I was quite taken aback. Nobody had ever called me a bully before in any context. I am the opposite of a bully! Somehow that hit me in a different spot in my gut – for the first time, the tirades I had been throwing at myself seemed less helpful and more harmful. They seemed less motivating and more… well… cruel and sad. The fact of the matter is that I carry a deep shame about who I am as a person. This led me to stay in an abusive marriage, to overachieve in an attempt to prove my basic worth as a human, and to be a workaholic in a helping profession to compensate for the feeling that I will never, ever be enough.
One of the basic premises of self-compassion is that we all suffer sometimes. “Common humanity” is what it is referred to in the books I have read. My main sense throughout my life has been that I am NOT like anyone else, and not in a good way. It is one of the earliest senses I had of myself, that there was something profoundly wrong with me that no one else could see but that I know is there. In CBT schema therapy they call that the Defectiveness schema, and I have worked hard at undoing it for going on twenty years. It is a part of me that I have not been able to get rid of. Following the comment by my boyfriend, I decided to adapt the old adage to “feel the fear and do it anyway” to “feel the disgust and at least read the damn book.” Less catchy, but that’s what I did.
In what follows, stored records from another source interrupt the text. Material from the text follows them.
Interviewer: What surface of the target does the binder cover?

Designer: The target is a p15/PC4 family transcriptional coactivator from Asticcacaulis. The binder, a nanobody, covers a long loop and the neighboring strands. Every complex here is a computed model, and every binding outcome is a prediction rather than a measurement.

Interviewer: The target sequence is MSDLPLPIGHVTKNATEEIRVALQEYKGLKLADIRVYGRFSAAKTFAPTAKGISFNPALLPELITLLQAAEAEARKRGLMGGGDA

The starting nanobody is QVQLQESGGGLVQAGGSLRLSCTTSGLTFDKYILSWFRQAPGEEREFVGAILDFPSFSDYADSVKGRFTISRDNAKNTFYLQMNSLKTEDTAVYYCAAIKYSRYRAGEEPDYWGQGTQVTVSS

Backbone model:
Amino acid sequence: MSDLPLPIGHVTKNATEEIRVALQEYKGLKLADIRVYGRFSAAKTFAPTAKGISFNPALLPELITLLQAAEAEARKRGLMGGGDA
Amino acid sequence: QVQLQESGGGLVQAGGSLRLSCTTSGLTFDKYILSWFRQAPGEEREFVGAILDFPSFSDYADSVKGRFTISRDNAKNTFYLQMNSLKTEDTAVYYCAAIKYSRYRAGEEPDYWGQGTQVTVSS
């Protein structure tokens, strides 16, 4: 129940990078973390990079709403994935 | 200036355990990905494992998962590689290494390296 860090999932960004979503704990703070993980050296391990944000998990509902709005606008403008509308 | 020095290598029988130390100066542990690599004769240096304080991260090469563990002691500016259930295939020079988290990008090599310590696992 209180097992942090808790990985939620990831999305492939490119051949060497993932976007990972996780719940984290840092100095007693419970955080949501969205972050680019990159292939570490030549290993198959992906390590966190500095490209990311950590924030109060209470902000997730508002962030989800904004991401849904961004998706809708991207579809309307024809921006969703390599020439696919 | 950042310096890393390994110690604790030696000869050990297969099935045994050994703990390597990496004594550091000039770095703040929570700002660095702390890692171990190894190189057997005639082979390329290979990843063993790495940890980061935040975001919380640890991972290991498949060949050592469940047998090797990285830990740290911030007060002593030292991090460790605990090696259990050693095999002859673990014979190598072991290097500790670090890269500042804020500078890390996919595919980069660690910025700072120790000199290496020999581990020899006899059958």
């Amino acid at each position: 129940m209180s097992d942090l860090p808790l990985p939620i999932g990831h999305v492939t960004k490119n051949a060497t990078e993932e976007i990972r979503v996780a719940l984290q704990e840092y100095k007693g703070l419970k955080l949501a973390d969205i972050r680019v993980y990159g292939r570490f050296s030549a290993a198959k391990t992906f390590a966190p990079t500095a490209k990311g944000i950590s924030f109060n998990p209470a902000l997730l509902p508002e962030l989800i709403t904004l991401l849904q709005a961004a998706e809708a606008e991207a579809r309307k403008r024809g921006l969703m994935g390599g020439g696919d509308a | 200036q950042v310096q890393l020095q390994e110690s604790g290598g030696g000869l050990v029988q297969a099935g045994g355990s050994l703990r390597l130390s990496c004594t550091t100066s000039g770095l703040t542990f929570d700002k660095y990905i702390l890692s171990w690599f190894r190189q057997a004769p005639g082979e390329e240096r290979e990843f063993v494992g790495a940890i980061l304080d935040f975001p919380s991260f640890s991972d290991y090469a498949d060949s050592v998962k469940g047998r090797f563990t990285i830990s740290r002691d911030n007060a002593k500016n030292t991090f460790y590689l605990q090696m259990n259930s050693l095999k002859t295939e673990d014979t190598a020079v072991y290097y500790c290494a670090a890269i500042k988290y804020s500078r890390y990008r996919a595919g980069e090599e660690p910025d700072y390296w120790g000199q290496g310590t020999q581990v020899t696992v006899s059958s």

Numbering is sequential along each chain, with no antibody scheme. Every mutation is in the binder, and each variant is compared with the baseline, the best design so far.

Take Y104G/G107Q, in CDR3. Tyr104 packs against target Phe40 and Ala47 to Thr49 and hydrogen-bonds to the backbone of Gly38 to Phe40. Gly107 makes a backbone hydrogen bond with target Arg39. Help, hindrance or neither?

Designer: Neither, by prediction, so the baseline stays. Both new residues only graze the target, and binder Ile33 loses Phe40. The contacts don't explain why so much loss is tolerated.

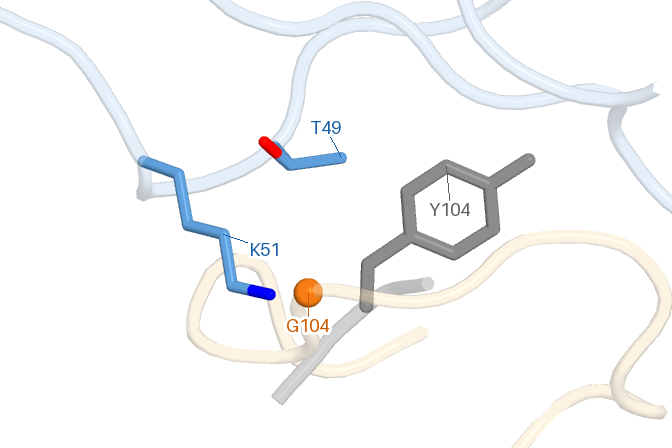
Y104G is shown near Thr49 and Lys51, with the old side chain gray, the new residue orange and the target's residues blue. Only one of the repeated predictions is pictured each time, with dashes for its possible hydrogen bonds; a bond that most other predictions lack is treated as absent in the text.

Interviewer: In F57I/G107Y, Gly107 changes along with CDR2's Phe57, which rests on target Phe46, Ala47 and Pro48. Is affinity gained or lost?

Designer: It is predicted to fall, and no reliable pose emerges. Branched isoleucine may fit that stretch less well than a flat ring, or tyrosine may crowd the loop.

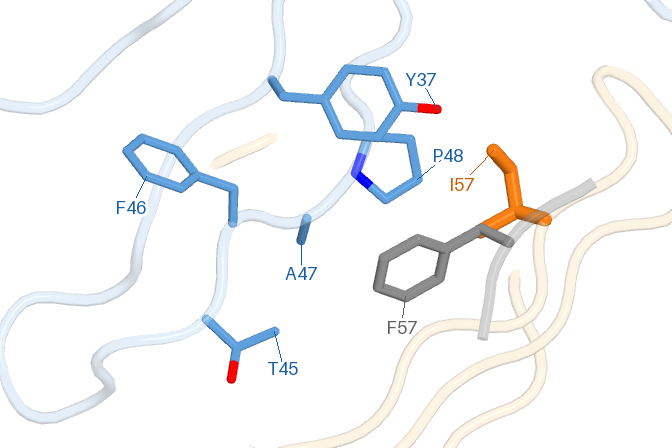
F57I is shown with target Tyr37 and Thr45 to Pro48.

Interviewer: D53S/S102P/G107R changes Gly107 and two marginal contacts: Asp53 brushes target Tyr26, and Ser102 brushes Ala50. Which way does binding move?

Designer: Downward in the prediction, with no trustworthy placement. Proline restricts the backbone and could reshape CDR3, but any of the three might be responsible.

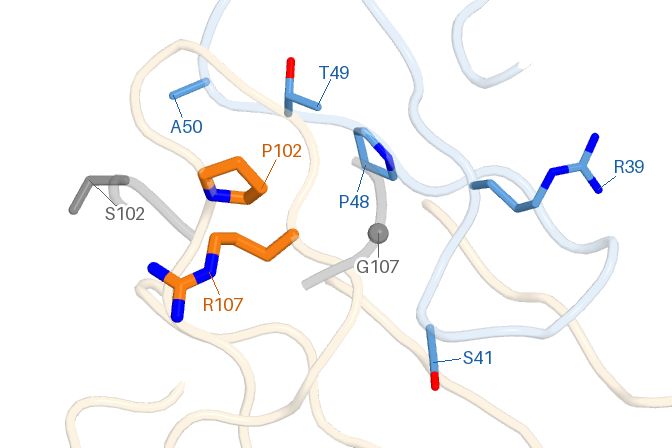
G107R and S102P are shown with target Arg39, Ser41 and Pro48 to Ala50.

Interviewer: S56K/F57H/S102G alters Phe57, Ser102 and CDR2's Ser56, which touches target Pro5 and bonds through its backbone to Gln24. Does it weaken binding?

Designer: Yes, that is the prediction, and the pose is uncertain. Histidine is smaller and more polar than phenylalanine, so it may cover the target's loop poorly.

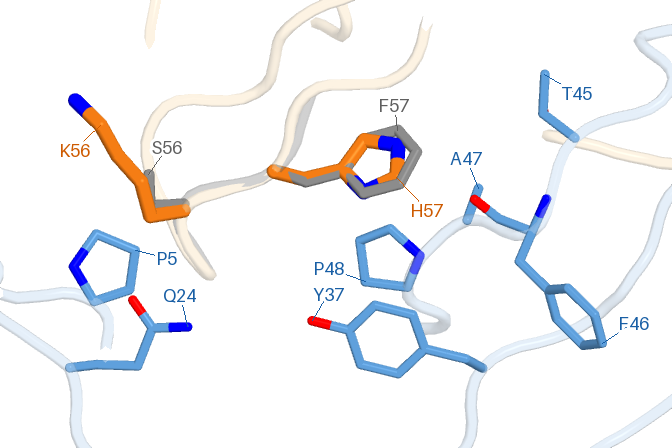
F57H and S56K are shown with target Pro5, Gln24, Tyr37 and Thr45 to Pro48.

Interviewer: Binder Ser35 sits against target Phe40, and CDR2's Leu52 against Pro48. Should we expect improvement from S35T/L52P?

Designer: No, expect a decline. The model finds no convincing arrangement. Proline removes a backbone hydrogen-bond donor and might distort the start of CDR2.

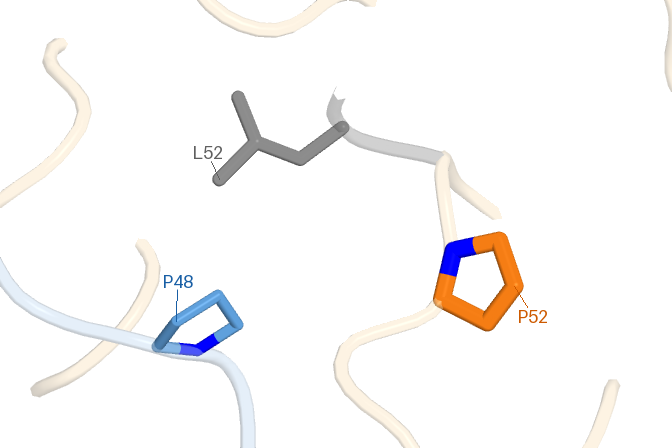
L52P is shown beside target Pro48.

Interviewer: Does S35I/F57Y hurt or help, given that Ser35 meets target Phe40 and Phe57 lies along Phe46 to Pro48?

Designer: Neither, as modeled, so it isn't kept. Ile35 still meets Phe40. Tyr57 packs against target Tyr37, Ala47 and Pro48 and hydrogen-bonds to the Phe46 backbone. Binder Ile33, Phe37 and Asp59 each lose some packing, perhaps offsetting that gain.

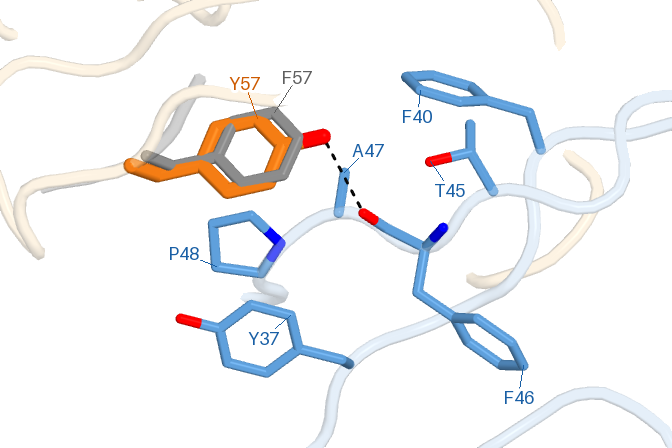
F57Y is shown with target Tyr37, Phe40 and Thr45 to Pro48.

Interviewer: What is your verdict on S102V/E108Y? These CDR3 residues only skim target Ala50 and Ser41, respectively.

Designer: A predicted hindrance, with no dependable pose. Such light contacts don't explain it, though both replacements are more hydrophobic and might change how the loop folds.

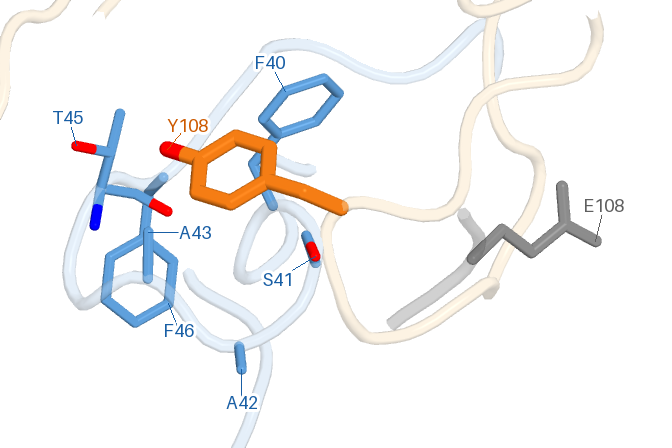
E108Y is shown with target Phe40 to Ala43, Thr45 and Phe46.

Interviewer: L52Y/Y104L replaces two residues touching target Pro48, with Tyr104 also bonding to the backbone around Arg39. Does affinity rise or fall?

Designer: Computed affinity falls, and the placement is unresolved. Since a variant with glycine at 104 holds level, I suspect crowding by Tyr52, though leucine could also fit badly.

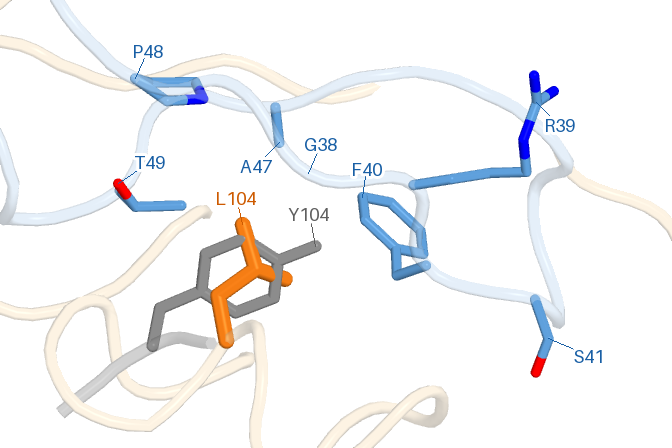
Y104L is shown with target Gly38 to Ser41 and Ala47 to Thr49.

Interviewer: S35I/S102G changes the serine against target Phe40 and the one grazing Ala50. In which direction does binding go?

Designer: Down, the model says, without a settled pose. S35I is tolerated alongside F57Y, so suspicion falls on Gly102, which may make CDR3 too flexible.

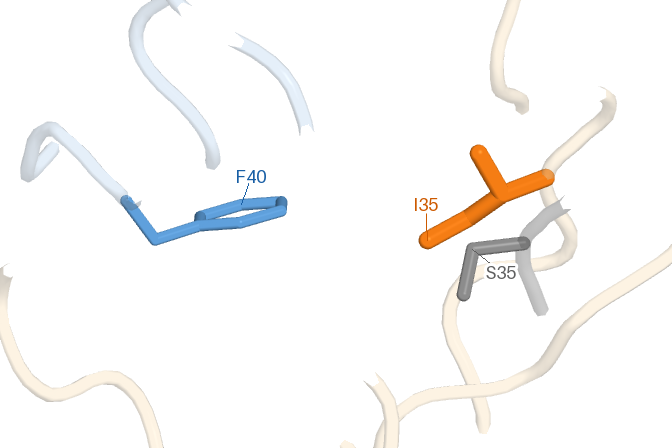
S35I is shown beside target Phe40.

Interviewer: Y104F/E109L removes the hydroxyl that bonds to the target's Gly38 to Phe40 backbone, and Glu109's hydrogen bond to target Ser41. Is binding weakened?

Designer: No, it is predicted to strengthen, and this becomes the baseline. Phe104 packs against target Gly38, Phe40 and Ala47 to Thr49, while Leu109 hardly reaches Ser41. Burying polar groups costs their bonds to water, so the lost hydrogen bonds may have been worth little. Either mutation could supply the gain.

I can be a bit of a dramatic person. There, I said it. I have been known to trace my hand flipping the middle finger in the middle of a page of a self-help book that pissed me off because it hit a little too close to home. The faces I made at this poor book while I read it and the verbal abuse it endured while I swore at it and berated it were pretty epic. Even though I have FINALLY been able to access a bit of self-compassion I still have a running monologue of “this is such bullshit” going in the background when I am attempting to do some of the exercises.
The main thing that has stuck is the use of the phrase “This is a moment of suffering.” In the past I would refuse to acknowledge the suffering. It seemed like a negative-whiney-cry-arse thing to do in this world where we are admonished to be positive above all else. Just think positive and everything will be great! I also have a finely honed defense mechanism that keeps me from actually FEELING my emotions. I can logically speak to how I would be feeling if I COULD feel, but if an emotion breaks through and I feel it in my body, I tend to panic. The wording of “This is a moment of suffering” is nice and factual. It just is. I don’t have an opportunity to judge myself for suffering. It has allowed me to access a semblance of common humanity because there is no denying that everyone in this world suffers. Even the people who get better after only six months, not years, of physio.